> **EXERCISE DETAILS**
The answer should consist of every line in the material below that has the word "ELKELLRESIEAGDFKDGDLQIIEGYAVNLEDGVYSVYRYDDDDDDDDDEVEEDFREFAEVFKEYGLDYRIEDRPLTPEQKDKFYSKLPNI".

> **RECORDS SUPPLIED**
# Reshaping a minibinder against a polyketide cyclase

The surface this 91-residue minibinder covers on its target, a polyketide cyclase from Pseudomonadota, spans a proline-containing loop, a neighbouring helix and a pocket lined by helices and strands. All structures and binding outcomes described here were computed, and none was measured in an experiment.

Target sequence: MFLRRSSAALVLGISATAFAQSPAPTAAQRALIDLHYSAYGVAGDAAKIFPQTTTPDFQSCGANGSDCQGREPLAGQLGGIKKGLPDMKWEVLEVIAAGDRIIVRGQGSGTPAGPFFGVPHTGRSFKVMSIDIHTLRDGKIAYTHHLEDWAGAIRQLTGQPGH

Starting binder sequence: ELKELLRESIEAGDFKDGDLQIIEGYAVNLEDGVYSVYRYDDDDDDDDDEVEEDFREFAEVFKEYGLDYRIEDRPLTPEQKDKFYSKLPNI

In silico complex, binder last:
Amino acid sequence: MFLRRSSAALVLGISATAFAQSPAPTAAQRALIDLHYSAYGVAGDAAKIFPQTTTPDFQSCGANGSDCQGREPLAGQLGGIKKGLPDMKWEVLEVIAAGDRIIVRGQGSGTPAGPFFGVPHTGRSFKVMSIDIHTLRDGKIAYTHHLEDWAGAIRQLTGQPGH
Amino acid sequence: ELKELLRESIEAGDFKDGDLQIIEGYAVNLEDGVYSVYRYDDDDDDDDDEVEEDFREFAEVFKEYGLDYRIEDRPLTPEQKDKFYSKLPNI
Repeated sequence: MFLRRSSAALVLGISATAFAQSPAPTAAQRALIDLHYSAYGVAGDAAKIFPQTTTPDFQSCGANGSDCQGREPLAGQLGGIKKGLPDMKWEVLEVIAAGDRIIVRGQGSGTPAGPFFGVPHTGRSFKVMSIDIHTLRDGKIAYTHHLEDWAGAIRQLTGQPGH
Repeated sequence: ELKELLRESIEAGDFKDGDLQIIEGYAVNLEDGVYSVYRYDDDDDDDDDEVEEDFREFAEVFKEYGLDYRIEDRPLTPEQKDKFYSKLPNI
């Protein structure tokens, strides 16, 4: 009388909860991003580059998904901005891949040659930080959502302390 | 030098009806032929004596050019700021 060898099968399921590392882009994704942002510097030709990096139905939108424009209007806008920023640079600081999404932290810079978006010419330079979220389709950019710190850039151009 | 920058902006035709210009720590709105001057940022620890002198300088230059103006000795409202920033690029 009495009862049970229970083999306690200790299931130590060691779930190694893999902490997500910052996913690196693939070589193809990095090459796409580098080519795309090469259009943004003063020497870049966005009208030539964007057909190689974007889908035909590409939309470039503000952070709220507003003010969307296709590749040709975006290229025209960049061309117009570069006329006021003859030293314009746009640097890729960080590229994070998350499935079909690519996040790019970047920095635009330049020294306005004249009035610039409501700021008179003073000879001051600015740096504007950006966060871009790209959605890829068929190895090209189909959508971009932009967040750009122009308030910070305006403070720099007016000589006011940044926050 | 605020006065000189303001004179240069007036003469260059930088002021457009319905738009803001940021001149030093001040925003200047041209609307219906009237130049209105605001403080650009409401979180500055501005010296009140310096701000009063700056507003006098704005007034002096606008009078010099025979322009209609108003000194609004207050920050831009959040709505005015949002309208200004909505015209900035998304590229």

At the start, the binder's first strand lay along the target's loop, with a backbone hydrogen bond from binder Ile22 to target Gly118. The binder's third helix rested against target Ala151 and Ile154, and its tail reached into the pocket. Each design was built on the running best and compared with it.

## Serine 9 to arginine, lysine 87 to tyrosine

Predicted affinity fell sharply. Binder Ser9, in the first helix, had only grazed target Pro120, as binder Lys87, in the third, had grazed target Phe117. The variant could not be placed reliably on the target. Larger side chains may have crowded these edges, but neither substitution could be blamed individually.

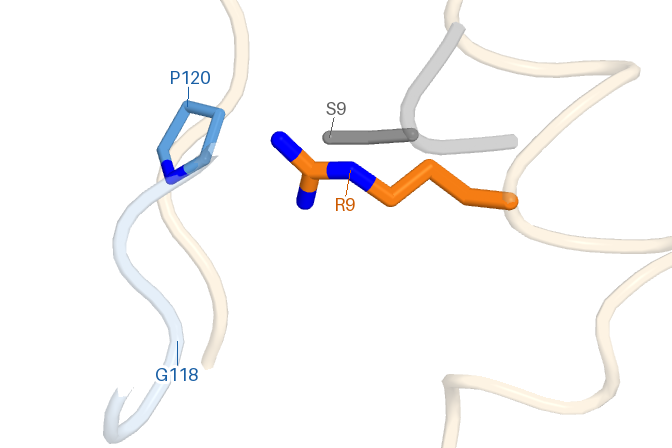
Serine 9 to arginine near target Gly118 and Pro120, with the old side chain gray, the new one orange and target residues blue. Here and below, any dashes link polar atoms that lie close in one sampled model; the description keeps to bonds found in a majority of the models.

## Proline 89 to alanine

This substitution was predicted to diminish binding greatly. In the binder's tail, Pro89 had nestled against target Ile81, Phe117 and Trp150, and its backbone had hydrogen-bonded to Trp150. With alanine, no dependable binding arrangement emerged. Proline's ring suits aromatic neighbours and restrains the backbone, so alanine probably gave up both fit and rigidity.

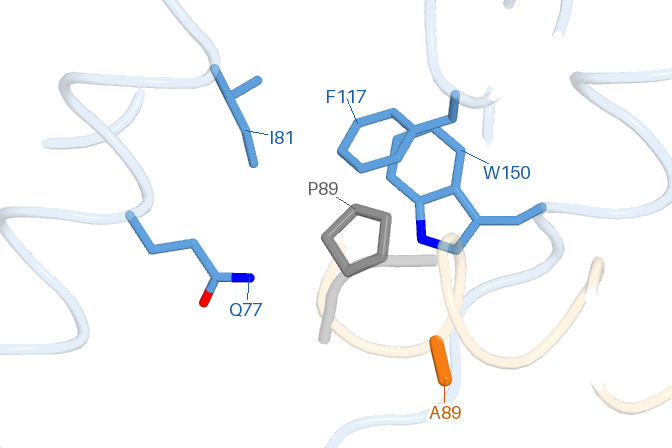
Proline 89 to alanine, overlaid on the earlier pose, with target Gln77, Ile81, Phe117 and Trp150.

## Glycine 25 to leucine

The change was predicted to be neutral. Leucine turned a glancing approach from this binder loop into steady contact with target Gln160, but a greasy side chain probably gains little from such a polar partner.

---

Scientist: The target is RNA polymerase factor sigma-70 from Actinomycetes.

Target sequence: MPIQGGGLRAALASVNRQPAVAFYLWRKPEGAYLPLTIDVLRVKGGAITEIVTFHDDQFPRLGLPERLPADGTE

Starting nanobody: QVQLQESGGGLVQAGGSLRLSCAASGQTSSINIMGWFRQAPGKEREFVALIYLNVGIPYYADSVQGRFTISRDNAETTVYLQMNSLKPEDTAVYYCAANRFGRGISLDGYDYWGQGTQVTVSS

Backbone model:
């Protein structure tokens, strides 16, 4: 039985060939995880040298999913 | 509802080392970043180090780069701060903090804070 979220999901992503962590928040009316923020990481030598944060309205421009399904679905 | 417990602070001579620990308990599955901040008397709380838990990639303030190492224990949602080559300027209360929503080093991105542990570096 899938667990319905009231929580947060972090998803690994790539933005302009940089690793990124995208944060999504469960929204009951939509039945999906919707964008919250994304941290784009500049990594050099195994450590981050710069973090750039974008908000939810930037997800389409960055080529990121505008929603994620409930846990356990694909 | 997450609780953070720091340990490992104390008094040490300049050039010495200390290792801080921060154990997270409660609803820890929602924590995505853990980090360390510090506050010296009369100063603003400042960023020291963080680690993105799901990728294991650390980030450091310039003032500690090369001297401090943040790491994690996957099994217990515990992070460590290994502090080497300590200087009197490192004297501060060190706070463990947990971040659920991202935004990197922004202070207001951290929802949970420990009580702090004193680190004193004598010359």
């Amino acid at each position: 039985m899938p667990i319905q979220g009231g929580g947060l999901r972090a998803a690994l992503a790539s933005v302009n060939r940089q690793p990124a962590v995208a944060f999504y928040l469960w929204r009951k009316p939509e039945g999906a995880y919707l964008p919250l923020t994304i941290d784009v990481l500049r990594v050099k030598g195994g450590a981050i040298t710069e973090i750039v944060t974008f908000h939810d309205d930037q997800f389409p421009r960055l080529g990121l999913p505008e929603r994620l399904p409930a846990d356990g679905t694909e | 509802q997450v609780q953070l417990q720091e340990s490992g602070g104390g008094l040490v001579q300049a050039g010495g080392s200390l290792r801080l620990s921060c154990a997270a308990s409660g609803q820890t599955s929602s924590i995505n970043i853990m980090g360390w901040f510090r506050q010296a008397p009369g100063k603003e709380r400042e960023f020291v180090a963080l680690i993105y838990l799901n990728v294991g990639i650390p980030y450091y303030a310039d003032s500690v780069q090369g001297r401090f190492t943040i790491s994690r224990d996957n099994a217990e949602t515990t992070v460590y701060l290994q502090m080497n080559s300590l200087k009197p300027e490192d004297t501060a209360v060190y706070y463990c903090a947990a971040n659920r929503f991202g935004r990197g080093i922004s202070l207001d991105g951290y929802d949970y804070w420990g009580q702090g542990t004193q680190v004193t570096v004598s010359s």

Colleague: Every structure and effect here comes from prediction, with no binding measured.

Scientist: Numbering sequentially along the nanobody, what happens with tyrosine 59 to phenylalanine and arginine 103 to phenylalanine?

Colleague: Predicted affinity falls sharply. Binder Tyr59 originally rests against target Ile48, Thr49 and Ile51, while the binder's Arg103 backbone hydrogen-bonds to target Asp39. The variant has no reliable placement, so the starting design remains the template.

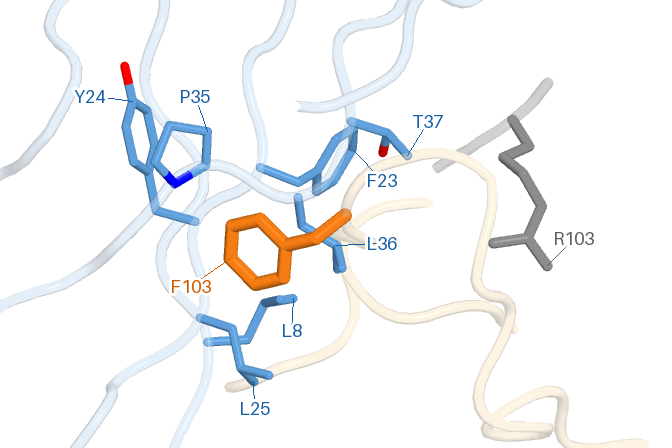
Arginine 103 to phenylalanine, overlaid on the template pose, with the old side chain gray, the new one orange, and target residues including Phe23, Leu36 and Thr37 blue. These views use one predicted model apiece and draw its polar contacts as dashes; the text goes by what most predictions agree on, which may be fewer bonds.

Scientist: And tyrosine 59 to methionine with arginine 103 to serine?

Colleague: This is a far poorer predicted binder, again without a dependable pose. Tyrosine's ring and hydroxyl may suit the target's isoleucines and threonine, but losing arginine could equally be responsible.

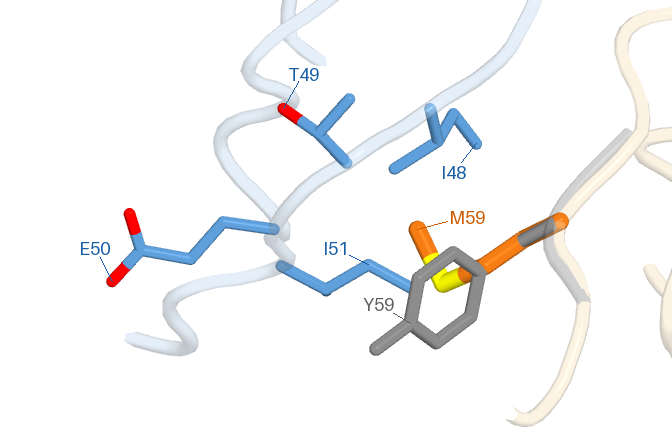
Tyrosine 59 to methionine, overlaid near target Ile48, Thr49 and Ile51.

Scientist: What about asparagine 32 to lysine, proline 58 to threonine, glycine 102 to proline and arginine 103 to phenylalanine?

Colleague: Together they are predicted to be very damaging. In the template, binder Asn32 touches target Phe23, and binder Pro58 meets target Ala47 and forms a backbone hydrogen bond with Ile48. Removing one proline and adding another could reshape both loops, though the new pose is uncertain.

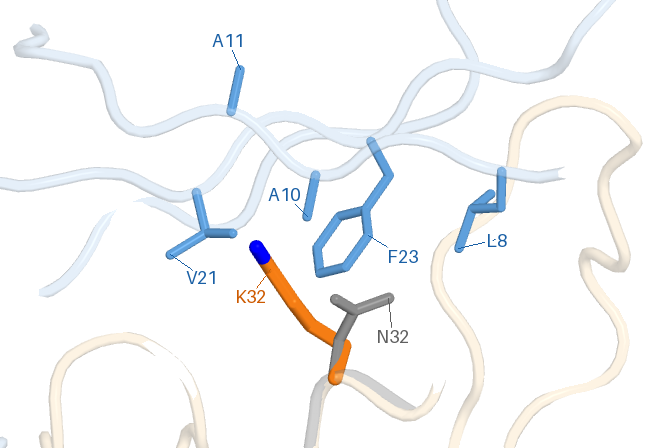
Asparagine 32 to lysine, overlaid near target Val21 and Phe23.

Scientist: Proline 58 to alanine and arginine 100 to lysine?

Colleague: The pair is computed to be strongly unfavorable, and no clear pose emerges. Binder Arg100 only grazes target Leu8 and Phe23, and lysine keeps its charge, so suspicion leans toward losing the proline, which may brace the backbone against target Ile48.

---

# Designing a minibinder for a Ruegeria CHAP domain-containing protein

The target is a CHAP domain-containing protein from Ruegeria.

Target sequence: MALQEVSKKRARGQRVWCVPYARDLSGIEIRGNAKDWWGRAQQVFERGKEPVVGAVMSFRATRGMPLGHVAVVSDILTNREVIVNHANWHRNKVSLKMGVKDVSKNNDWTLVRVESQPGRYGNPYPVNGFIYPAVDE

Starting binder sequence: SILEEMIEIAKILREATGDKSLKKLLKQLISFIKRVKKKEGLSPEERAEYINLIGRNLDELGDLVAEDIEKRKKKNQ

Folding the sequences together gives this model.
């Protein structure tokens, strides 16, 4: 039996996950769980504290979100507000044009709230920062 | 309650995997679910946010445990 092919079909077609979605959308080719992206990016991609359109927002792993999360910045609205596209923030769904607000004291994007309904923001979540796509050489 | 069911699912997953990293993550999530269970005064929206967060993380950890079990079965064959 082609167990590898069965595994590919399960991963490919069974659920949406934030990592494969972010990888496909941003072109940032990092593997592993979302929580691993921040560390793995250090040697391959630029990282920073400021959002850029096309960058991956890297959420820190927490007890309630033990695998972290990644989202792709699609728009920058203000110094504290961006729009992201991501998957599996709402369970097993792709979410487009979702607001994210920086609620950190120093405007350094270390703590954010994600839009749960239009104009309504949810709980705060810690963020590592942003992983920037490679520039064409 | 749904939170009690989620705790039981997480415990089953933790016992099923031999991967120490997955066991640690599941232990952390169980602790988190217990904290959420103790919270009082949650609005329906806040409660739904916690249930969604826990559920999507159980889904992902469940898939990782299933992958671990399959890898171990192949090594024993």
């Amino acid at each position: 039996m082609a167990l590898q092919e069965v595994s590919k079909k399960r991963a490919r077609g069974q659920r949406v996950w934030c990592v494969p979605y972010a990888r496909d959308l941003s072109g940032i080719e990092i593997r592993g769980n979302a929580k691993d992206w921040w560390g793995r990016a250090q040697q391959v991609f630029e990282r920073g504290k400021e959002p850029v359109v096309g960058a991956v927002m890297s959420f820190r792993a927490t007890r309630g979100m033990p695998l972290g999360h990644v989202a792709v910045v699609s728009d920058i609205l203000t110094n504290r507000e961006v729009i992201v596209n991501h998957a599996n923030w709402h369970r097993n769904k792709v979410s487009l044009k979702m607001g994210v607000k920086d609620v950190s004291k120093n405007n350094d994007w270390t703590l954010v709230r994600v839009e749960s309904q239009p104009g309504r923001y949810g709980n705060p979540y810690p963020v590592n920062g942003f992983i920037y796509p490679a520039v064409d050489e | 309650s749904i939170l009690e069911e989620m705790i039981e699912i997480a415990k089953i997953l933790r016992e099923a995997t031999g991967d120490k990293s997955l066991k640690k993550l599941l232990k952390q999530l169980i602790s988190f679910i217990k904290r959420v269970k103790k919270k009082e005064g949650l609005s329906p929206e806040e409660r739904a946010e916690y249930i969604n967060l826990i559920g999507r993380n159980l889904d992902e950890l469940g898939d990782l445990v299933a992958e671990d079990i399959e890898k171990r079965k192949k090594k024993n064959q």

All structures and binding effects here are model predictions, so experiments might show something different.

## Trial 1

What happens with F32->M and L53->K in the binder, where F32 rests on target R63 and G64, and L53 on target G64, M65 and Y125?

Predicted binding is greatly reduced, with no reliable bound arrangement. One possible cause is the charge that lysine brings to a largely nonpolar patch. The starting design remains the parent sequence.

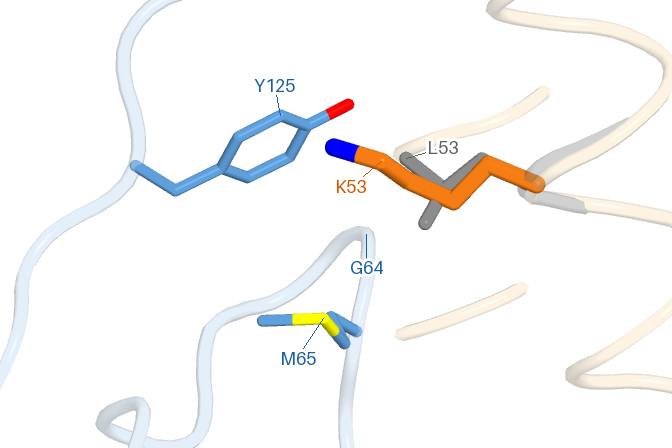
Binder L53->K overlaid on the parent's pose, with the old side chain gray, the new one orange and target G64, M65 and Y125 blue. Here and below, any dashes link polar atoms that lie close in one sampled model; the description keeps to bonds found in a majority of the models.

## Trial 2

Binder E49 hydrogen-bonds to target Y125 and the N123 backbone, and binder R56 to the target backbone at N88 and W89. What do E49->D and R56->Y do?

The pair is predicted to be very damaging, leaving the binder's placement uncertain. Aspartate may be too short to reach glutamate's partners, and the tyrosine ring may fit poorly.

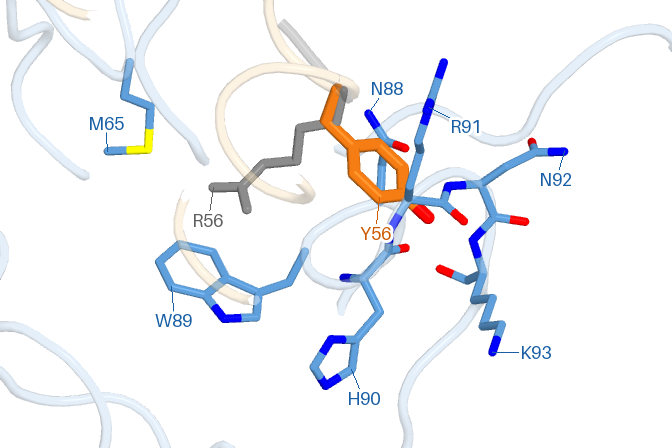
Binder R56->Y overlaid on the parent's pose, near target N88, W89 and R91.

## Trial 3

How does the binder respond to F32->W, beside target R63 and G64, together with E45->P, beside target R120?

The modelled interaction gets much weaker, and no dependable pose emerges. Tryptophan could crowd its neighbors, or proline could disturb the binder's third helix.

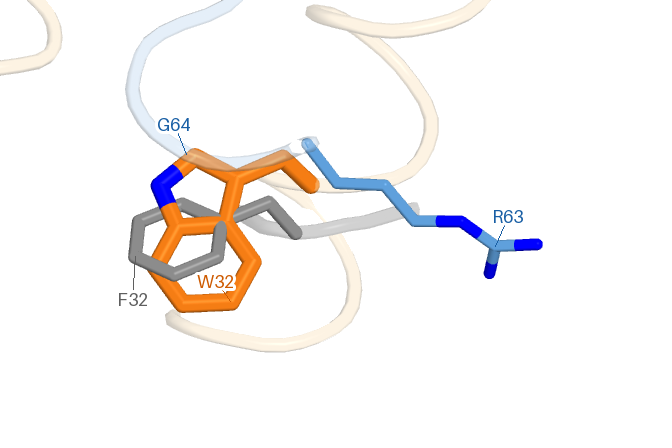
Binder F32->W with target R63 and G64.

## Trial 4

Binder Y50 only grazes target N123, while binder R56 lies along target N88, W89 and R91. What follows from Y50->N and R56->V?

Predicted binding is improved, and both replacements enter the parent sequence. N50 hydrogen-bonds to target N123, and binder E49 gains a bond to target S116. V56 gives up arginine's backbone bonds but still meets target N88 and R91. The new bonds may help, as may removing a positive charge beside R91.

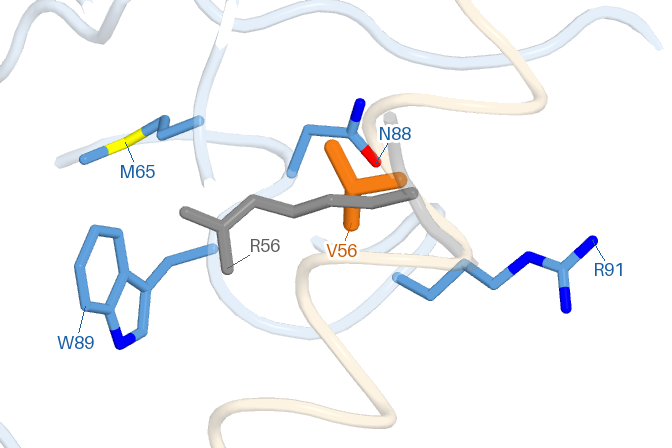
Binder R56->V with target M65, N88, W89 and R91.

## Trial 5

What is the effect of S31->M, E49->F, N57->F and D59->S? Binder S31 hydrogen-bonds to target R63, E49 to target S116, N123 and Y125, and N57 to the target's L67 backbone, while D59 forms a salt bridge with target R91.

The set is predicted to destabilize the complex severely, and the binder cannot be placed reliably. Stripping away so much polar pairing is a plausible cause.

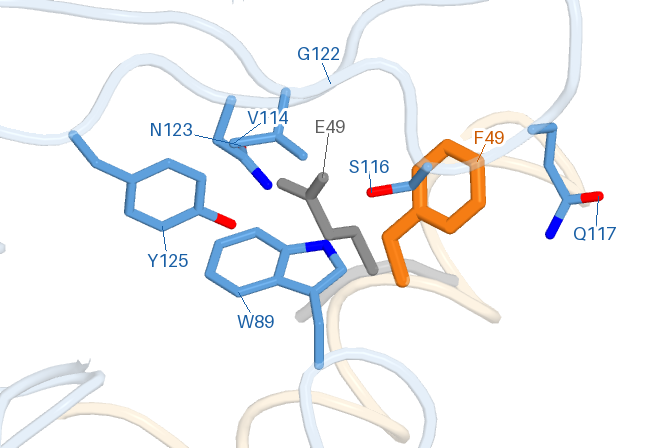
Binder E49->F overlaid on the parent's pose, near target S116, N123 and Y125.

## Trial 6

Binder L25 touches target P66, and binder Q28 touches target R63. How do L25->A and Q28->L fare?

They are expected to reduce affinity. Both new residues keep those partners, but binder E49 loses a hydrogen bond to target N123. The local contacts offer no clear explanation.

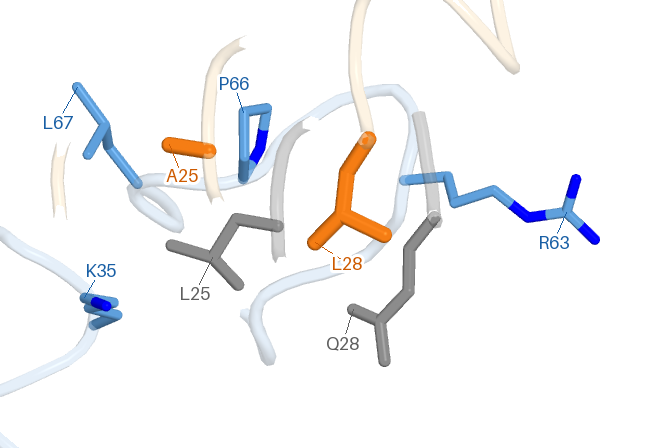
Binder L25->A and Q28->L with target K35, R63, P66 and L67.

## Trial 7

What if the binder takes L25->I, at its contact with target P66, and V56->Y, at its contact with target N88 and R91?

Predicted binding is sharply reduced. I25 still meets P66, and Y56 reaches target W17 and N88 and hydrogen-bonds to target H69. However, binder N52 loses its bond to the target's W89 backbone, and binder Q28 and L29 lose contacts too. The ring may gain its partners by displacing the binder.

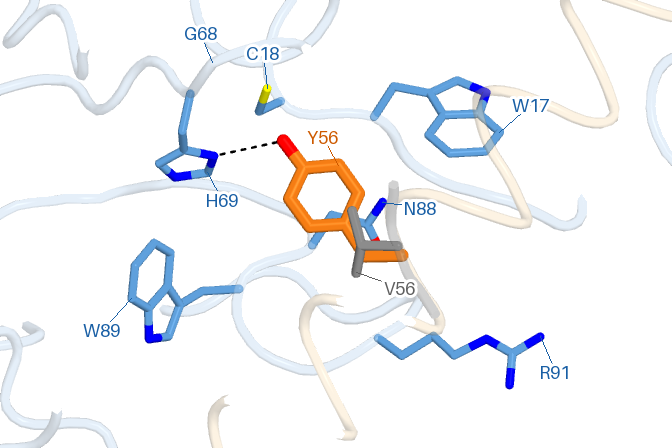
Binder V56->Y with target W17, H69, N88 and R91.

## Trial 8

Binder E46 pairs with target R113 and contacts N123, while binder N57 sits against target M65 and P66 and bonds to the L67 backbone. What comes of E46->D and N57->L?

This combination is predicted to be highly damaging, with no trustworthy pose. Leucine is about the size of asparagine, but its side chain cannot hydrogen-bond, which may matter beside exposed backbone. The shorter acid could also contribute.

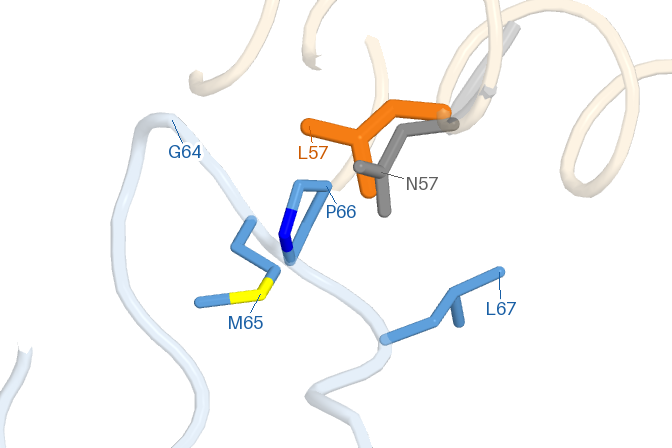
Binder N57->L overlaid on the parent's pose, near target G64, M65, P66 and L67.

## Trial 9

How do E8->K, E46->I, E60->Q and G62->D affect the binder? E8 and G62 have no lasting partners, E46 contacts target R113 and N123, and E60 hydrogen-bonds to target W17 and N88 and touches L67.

> **SOLVED EXERCISE**
Starting binder sequence: ELKELLRESIEAGDFKDGDLQIIEGYAVNLEDGVYSVYRYDDDDDDDDDEVEEDFREFAEVFKEYGLDYRIEDRPLTPEQKDKFYSKLPNI
Amino acid sequence: ELKELLRESIEAGDFKDGDLQIIEGYAVNLEDGVYSVYRYDDDDDDDDDEVEEDFREFAEVFKEYGLDYRIEDRPLTPEQKDKFYSKLPNI
Repeated sequence: ELKELLRESIEAGDFKDGDLQIIEGYAVNLEDGVYSVYRYDDDDDDDDDEVEEDFREFAEVFKEYGLDYRIEDRPLTPEQKDKFYSKLPNI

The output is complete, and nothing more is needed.